Let me describe what tutor innovation looks like in real life. First, you need decent scale. When I started Match Tutoring in 2004, we had 45 tutors (living literally inside the school, on our top floor). My friend, economist Matt Kraft, wrote in The74 how measuring that program’s impact launched his career studying tutoring. But 45 people is just not enough educators to easily A/B test “what works for individual tutors.”
Last year, I met a math educator, Manan Khurma, who founded a math tutoring company in India called Cuemath, with 3,300 tutors. I asked whether I could, with a few colleagues, (carefully) try new ideas, to see what works for his thousands students across the world? Manan said yes, he was interested in anything empirically valid that made tutoring better.
Second, you need a “problem of practice.” We zoomed in on a common problem, familiar to many educators: student talk! Some kids, especially if confused, are reluctant to speak up, to share what they’re thinking. Common Core and the National Council of Teachers of Mathematics both emphasize the need for math discourse, but teacher training in this area hasn’t led to kids speaking up more.
How to change this?
My colleague Carol Yu wondered if a Fitbit type device — a “Talk Meter” — might help, or would it annoy kids, or teachers?
We started small, enlisting a few kids and tutors to try a prototype. An AI bot would patrol a tutorial, and then, roughly 20 minutes into a tutorial, a little box would pop up on the screen. It told teacher and student what the talk ratio was, just like a Fitbit offers your step count when you glance at it. If either party was talking too much, they’d adjust.
The early signals were promising! So we ran a rigorous randomized control trial with 742 Cuemath teachers, and enlisted some research help, from Stanford’s Dora Demszky. This is often a third step: Enlist a scholar to bolster your measurement efforts.
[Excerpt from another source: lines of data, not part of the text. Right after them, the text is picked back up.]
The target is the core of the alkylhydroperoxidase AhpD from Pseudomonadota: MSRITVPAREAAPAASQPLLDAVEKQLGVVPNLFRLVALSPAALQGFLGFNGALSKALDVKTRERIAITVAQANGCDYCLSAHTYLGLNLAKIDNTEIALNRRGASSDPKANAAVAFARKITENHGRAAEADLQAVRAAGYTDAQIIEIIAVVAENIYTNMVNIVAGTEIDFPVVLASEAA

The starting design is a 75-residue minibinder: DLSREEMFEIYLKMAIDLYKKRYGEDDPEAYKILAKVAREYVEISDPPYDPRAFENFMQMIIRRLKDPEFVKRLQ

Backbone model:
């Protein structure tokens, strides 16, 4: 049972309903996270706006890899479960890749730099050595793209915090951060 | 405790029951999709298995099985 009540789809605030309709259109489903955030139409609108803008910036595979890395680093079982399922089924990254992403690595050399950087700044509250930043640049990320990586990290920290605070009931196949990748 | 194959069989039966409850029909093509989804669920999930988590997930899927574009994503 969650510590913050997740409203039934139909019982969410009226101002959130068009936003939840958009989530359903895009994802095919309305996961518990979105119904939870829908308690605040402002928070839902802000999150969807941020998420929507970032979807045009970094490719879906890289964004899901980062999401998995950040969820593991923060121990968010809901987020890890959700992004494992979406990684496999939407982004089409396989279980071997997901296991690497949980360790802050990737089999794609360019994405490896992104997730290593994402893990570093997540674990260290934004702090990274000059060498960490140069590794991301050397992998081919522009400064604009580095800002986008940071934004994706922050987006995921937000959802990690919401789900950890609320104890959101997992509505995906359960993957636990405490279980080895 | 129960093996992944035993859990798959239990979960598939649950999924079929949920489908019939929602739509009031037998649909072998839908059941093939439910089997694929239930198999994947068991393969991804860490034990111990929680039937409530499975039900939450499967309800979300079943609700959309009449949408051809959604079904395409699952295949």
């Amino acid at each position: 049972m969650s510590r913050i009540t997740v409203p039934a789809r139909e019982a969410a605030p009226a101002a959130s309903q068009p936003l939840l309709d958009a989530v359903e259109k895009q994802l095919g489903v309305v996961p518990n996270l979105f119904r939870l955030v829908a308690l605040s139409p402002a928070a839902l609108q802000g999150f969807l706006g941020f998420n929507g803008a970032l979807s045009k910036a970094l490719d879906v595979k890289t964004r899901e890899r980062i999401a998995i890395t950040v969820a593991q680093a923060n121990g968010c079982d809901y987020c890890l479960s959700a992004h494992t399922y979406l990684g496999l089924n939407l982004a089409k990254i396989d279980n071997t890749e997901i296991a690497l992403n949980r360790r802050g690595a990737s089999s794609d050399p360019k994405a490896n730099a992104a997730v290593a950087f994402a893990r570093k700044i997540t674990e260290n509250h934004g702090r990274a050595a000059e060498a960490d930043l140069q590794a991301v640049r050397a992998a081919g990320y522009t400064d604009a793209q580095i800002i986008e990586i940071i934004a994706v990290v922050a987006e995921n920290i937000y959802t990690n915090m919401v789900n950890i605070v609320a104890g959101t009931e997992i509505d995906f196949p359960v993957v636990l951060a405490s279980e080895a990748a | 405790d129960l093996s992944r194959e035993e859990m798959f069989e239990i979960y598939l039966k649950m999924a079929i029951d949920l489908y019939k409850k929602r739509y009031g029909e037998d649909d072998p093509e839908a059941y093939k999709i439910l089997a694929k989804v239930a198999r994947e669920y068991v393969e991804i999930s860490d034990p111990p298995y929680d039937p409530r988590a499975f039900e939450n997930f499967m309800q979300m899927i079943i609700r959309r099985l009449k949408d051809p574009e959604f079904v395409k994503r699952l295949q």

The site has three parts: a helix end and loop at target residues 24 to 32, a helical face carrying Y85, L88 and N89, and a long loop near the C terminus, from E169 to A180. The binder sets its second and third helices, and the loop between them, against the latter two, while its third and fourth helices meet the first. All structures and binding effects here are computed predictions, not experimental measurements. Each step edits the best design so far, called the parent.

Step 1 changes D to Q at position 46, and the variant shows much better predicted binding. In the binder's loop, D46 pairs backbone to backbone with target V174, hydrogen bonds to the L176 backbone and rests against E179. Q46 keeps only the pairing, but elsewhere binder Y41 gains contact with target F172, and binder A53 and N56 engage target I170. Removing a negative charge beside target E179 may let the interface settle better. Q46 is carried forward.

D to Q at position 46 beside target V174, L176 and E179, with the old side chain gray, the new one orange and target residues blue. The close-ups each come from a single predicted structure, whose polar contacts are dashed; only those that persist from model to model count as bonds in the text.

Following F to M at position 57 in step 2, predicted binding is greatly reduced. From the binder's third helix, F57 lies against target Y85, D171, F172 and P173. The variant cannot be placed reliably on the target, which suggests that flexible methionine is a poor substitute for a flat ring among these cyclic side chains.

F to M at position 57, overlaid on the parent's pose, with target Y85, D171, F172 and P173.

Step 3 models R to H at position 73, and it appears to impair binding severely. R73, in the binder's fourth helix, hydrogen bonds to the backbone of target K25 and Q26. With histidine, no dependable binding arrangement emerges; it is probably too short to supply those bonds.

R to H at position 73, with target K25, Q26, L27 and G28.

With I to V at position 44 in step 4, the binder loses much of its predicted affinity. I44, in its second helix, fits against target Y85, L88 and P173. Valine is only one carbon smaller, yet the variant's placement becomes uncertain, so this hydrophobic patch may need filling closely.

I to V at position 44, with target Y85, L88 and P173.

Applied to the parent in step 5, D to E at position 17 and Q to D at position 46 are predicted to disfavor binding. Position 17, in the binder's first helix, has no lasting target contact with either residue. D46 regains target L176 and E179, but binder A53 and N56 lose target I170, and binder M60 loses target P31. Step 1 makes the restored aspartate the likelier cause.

The results were strong. In a forthcoming journal article, Dr. Demszky will describe the full experiment, but the punchline is student reasoning increased by 24%, and the talk ratio converged on 50-50 between kid and tutor — exactly what we wanted. Tutors asked better questions, and “built” on what kids said. Both students and tutors liked the Talk Meter (it led to lighthearted, warm interactions as well). Introverts particularly improved.
Fourth, you can layer experiments on top of one another. One we’re trying now is whether one-on-one coaching would build on TalkMeter success.
Should other programs build their own TalkMeters or tutor coaching efforts? That’s not our claim (though when I shared the TalkMeter result with friends leading other prominent tutoring organizations, several said “OMG — we should do this.”) There’s a key distinction that matters for scale. A technology intervention like TalkMeter is context specific. And a human intervention like coaching is talent specific.
I learned that lesson 14 years ago. We launched a teacher coaching program in New Orleans, with a wonderful educator named Erica. I enlisted Matt Kraft to measure it. He found large gains for teachers. Then we added coaches. The impact was diluted — a finding he wrote about here.
The point here is that high quality experiments, often in partnership with scholars, can help specific program models vault to greatness, as a way to counteract inevitable dilution at scale.
While we co-sign on the Guryan/Ludwig desire to “push” schools to do hard things, we also should make hard things easier, to have “good” impact by combining “great programs” with “merely solid” execution. (Of course, nothing can overcome shoddy execution).
That’s the only way this high-dosage tutoring movement will survive and expand.
Mike Goldstein is co-founder of the Math Learning Lab at Cuemath in India and the founder of Match Education in Boston.